Режиссер запутался в словах. Он вдруг испугался, что этот оберст-лейтенант сейчас действительно развернется — только его и видели! Он чувствовал: нужно сказать что-то особенное, неожиданное, а где это неожиданное возьмешь, если привык к мыслям простым, которые и не мысли вовсе, а информация? Когда столько лет работаешь в примитиве — однажды вдруг обнаруживаешь, что уже и думаешь так же.
«Короче говоря, — сказал режиссер, — это не личное дело. Мы с вами должны решить задачу государственной важности. Мы должны поддержать дух нации! Кстати: при удаче это может стать трамплином в вашей карьере…»
Все еще не снимая приклеенную улыбку, оберст-лейтенант отрицательно качнул головой.
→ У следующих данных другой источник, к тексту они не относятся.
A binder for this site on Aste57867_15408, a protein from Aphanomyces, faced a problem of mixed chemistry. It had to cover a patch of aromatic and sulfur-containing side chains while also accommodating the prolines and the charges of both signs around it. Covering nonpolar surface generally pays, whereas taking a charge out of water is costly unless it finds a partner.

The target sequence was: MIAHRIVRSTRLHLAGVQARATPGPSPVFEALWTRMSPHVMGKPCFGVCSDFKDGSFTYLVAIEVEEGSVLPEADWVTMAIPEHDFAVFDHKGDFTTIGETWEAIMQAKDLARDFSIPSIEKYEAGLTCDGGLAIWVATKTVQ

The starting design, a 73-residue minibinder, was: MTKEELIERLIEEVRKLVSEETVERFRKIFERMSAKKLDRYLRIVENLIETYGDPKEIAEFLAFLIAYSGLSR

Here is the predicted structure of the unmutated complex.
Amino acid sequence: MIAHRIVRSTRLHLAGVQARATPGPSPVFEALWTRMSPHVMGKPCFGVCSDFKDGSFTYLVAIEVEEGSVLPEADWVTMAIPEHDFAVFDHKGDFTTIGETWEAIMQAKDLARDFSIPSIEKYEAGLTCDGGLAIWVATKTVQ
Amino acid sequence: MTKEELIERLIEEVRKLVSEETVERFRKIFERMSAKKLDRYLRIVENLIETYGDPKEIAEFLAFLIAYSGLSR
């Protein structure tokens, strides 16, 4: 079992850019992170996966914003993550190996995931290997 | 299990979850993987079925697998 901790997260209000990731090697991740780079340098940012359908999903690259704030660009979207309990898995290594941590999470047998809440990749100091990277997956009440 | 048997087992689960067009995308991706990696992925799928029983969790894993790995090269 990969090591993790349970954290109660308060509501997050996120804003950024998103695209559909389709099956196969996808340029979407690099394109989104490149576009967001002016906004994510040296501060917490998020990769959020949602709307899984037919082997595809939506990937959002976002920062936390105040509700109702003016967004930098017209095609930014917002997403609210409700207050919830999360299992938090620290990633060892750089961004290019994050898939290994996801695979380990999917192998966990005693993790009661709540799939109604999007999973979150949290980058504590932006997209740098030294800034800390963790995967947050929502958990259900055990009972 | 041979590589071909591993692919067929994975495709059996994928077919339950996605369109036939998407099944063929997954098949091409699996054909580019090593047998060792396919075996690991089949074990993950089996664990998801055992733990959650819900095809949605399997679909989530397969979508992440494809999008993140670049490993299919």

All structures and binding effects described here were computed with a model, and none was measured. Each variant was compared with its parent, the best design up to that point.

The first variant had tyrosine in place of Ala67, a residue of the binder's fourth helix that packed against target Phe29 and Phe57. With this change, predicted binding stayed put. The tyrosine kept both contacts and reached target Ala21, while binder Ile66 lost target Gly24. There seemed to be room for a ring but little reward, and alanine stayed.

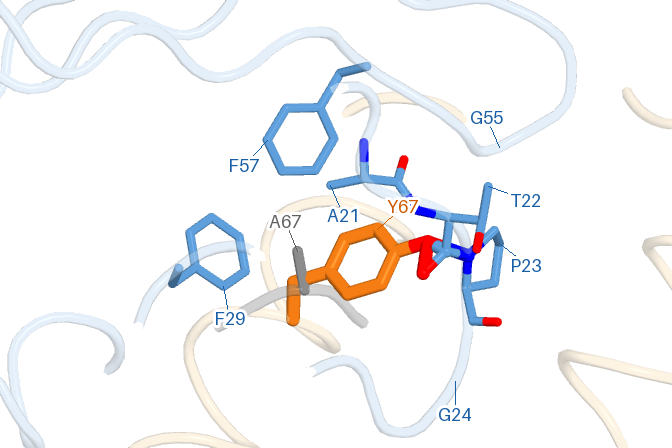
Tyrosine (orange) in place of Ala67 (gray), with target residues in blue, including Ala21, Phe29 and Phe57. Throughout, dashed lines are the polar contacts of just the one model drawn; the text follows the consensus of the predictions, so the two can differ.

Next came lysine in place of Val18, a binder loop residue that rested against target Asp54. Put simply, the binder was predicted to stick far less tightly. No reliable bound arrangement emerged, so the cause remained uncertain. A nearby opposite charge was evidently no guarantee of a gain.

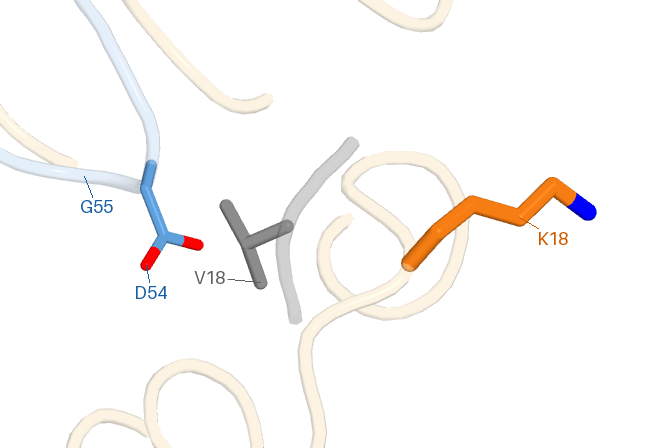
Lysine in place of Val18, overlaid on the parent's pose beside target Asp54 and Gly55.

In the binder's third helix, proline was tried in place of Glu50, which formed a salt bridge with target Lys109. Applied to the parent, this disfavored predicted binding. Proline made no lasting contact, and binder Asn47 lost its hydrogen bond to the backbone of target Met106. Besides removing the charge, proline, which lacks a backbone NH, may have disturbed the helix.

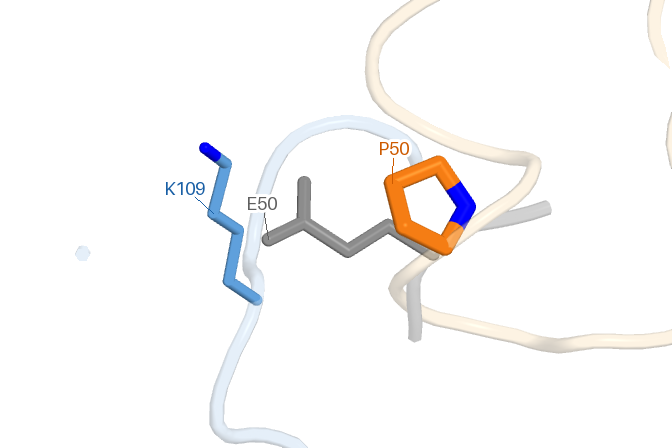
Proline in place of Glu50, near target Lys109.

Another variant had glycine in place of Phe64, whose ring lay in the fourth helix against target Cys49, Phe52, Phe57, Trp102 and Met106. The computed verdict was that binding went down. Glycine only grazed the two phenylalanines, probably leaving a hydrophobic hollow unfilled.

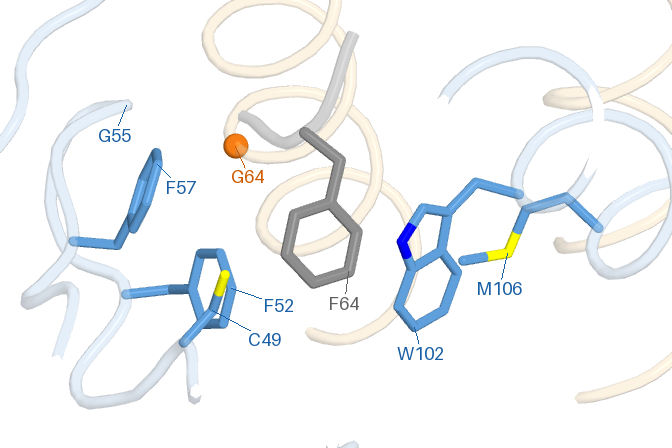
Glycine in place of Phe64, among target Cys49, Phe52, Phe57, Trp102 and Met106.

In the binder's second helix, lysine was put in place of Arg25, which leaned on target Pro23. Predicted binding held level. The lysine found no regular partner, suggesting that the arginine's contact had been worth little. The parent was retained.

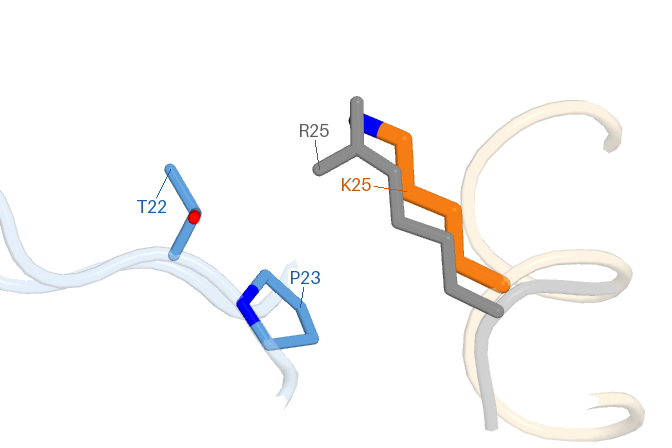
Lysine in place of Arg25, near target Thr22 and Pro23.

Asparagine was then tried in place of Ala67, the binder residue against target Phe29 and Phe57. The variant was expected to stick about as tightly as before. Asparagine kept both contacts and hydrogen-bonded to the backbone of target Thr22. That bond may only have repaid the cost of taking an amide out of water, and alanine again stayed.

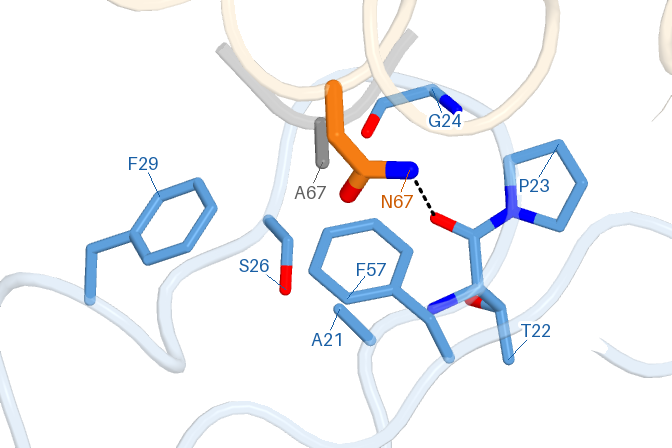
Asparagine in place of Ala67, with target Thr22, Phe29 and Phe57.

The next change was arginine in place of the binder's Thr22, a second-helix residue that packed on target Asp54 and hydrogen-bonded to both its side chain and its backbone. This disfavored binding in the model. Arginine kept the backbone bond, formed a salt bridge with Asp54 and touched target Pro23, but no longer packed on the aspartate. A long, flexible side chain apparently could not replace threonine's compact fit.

«Это не для меня, — сказал он. — „Дух нации…“ — Приправленная иронией, его улыбка обрела неожиданную глубину. — Увольте! И не заблуждайтесь на мой счет: я не герой, а обыватель. То, что вы слышали про мой так называемый „подвиг“… Поверьте: никакого подвига не было. Просто так сложилось. Что же до карьеры… Господи! ну поглядите на меня внимательно: неужели я похож на человека, который ради карьеры оторвет от стула в уютном кафе свой зад?.. И последнее: мне неловко напоминать, но в вашем распоряжении лишь два часа. Ведь завтра утром я должен быть уже в своей дивизии…»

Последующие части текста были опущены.